=== Begin Enclosure ===

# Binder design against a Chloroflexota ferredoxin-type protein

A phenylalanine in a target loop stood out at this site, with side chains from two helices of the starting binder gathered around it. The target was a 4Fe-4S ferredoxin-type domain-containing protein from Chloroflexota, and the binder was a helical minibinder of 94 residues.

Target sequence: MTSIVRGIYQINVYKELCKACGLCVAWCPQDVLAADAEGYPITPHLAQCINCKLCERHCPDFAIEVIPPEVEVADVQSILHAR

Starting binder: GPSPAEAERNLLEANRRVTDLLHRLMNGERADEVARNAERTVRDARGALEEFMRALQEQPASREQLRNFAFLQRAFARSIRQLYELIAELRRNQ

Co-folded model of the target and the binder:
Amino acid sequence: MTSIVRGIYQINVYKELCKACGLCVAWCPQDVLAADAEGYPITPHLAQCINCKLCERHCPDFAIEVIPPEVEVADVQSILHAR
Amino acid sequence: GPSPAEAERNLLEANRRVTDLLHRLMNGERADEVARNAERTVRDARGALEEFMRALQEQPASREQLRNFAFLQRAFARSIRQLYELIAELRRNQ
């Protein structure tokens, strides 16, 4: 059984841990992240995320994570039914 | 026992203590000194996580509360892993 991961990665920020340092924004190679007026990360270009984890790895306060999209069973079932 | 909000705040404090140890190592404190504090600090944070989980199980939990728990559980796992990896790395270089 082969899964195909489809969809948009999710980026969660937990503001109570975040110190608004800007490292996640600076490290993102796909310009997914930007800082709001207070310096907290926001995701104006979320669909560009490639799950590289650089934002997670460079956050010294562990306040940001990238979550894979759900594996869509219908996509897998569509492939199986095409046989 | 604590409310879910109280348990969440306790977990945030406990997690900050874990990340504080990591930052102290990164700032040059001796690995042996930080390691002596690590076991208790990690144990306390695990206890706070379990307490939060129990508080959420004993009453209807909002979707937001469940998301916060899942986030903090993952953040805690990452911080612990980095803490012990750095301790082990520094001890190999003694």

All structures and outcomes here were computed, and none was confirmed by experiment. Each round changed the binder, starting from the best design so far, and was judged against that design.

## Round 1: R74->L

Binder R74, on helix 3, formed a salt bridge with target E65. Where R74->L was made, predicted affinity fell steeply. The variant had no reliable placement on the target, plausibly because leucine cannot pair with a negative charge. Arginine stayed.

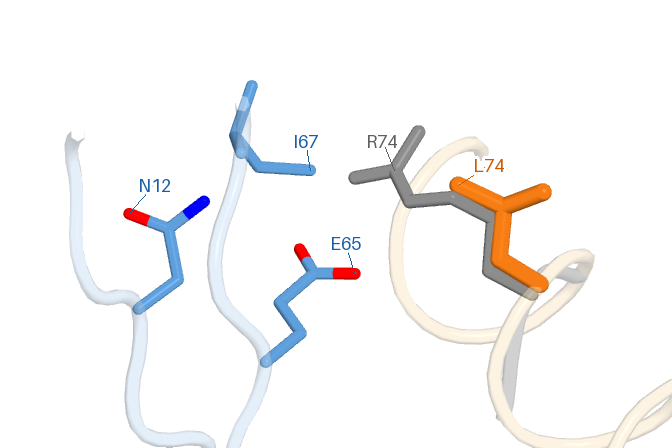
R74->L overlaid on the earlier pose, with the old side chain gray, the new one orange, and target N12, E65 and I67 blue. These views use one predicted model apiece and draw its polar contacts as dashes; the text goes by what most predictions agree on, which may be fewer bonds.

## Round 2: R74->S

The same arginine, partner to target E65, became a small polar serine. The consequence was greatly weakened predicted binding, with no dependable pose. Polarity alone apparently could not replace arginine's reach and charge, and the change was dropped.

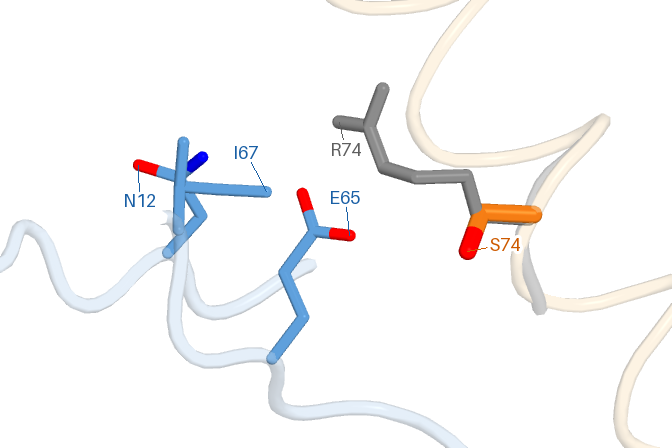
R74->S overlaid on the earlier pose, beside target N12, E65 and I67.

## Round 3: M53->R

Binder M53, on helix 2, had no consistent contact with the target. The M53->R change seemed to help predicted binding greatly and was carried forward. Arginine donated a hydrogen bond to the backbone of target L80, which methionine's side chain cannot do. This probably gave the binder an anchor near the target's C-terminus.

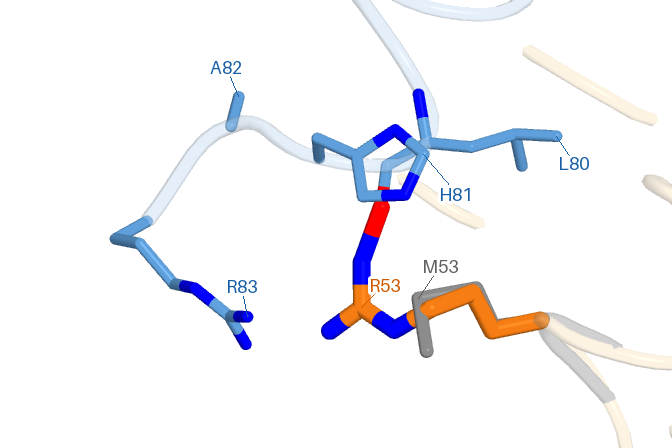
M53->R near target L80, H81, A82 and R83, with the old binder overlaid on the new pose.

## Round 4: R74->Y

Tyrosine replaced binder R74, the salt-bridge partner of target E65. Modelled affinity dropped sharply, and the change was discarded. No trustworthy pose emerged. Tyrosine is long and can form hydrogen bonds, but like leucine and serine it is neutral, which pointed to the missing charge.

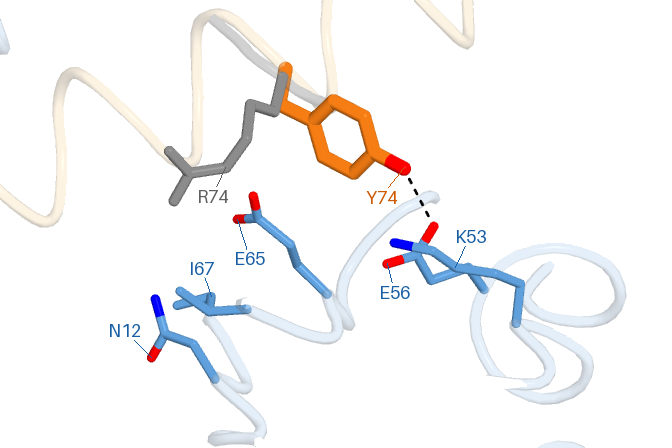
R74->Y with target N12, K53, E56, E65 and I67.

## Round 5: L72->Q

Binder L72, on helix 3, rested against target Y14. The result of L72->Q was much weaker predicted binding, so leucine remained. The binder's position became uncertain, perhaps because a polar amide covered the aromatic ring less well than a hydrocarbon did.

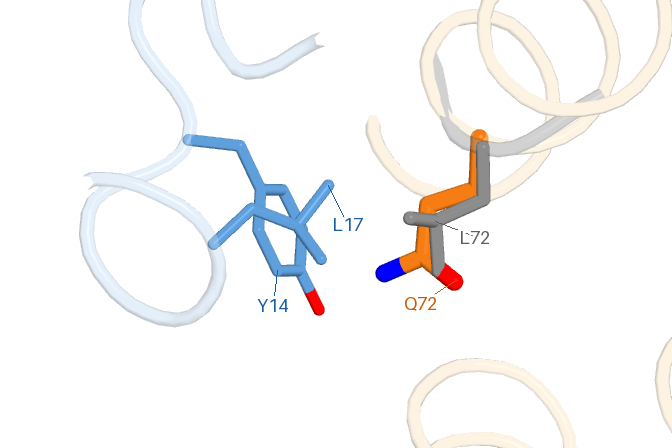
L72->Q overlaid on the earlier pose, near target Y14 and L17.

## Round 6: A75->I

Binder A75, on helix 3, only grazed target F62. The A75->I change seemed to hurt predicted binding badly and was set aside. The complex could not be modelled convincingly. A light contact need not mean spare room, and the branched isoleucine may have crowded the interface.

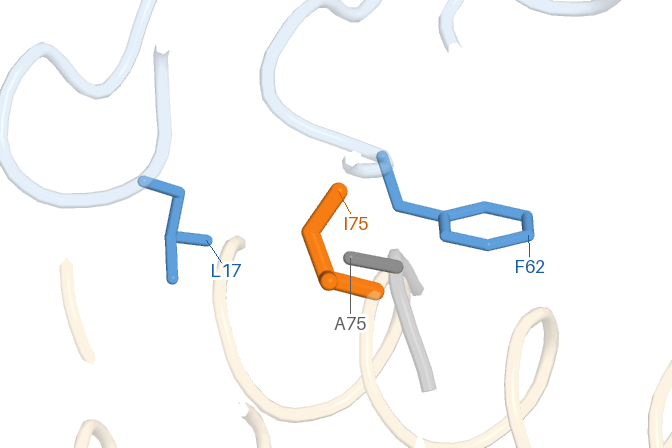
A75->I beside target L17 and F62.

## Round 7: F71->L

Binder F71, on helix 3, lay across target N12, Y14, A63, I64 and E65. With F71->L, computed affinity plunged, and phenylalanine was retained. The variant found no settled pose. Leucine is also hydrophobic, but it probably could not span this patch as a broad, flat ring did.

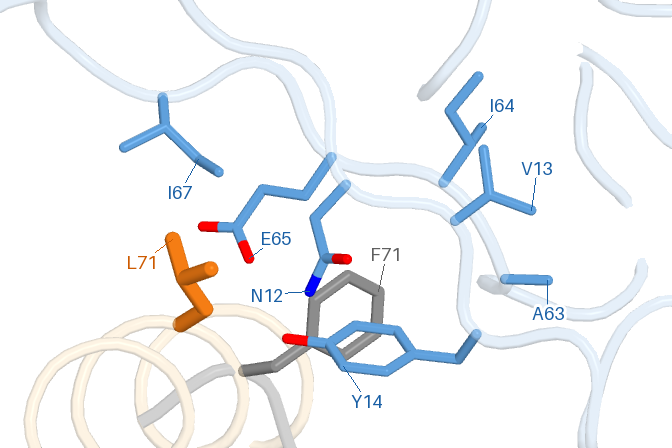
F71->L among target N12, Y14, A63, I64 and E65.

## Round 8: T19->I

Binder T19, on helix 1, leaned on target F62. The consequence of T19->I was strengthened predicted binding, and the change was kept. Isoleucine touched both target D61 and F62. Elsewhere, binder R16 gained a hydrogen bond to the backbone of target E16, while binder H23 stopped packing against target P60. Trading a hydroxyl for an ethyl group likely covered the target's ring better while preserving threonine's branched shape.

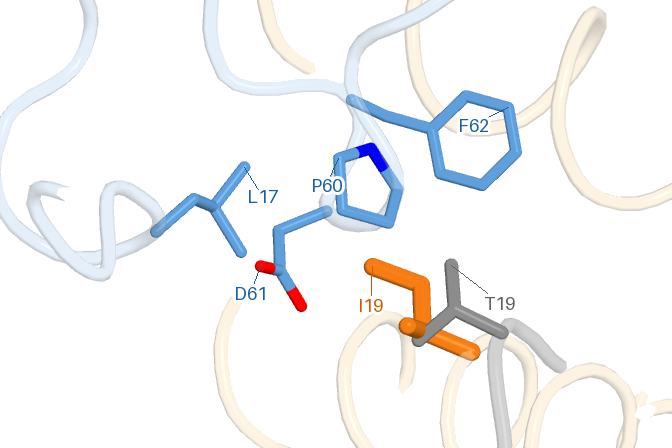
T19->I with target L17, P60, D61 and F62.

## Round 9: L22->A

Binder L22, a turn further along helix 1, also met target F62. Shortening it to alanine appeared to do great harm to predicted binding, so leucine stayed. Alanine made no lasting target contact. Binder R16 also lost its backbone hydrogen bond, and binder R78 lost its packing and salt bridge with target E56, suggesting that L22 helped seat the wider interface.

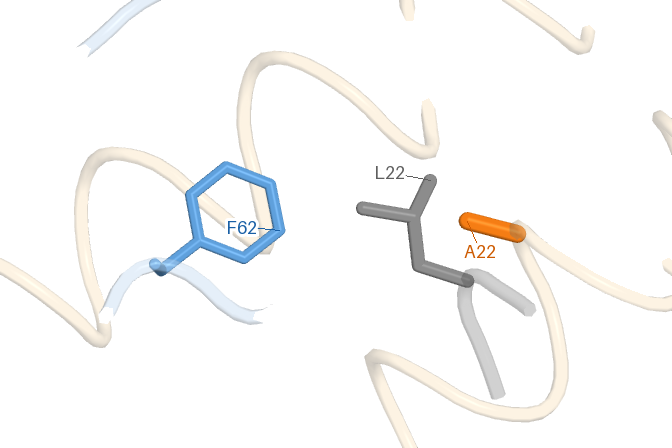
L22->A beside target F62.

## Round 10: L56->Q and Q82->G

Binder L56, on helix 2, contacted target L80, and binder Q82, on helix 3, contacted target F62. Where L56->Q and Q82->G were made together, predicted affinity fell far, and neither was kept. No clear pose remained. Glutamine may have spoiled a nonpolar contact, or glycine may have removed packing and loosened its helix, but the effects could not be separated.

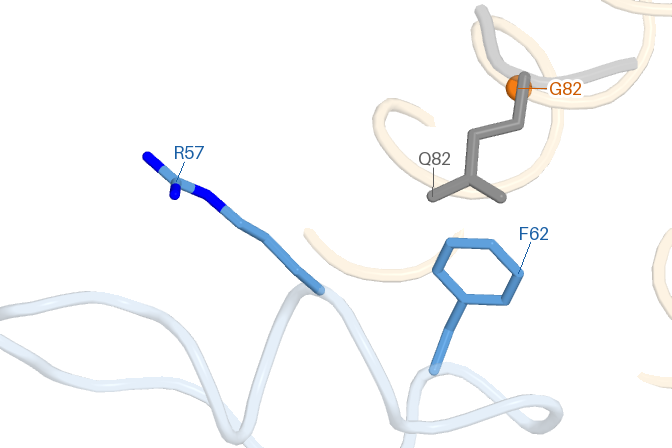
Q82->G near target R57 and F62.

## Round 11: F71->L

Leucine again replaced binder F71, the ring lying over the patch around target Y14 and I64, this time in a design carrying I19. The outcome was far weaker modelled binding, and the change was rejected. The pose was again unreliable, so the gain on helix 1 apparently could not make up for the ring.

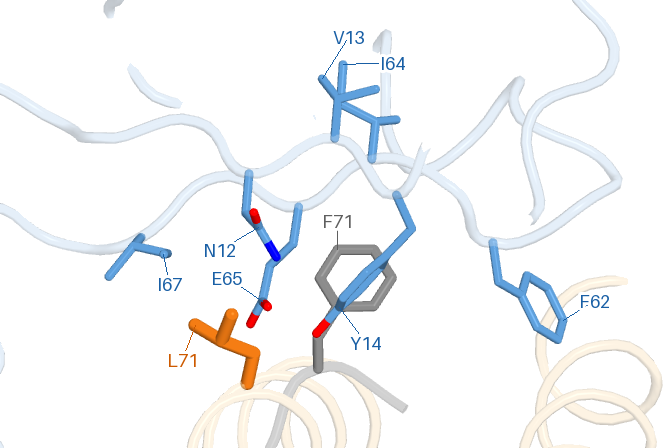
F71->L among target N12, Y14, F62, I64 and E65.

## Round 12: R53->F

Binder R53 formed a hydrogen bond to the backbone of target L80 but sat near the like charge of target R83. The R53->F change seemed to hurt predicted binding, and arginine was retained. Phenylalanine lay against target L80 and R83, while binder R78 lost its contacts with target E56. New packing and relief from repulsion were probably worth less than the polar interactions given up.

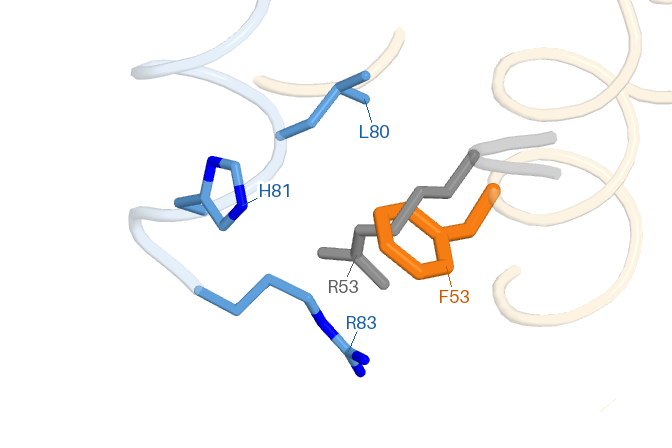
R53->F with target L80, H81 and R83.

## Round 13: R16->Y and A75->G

=== End Enclosure ===

Please count the lines in the data that include the word "variant" and report the number by itself.

2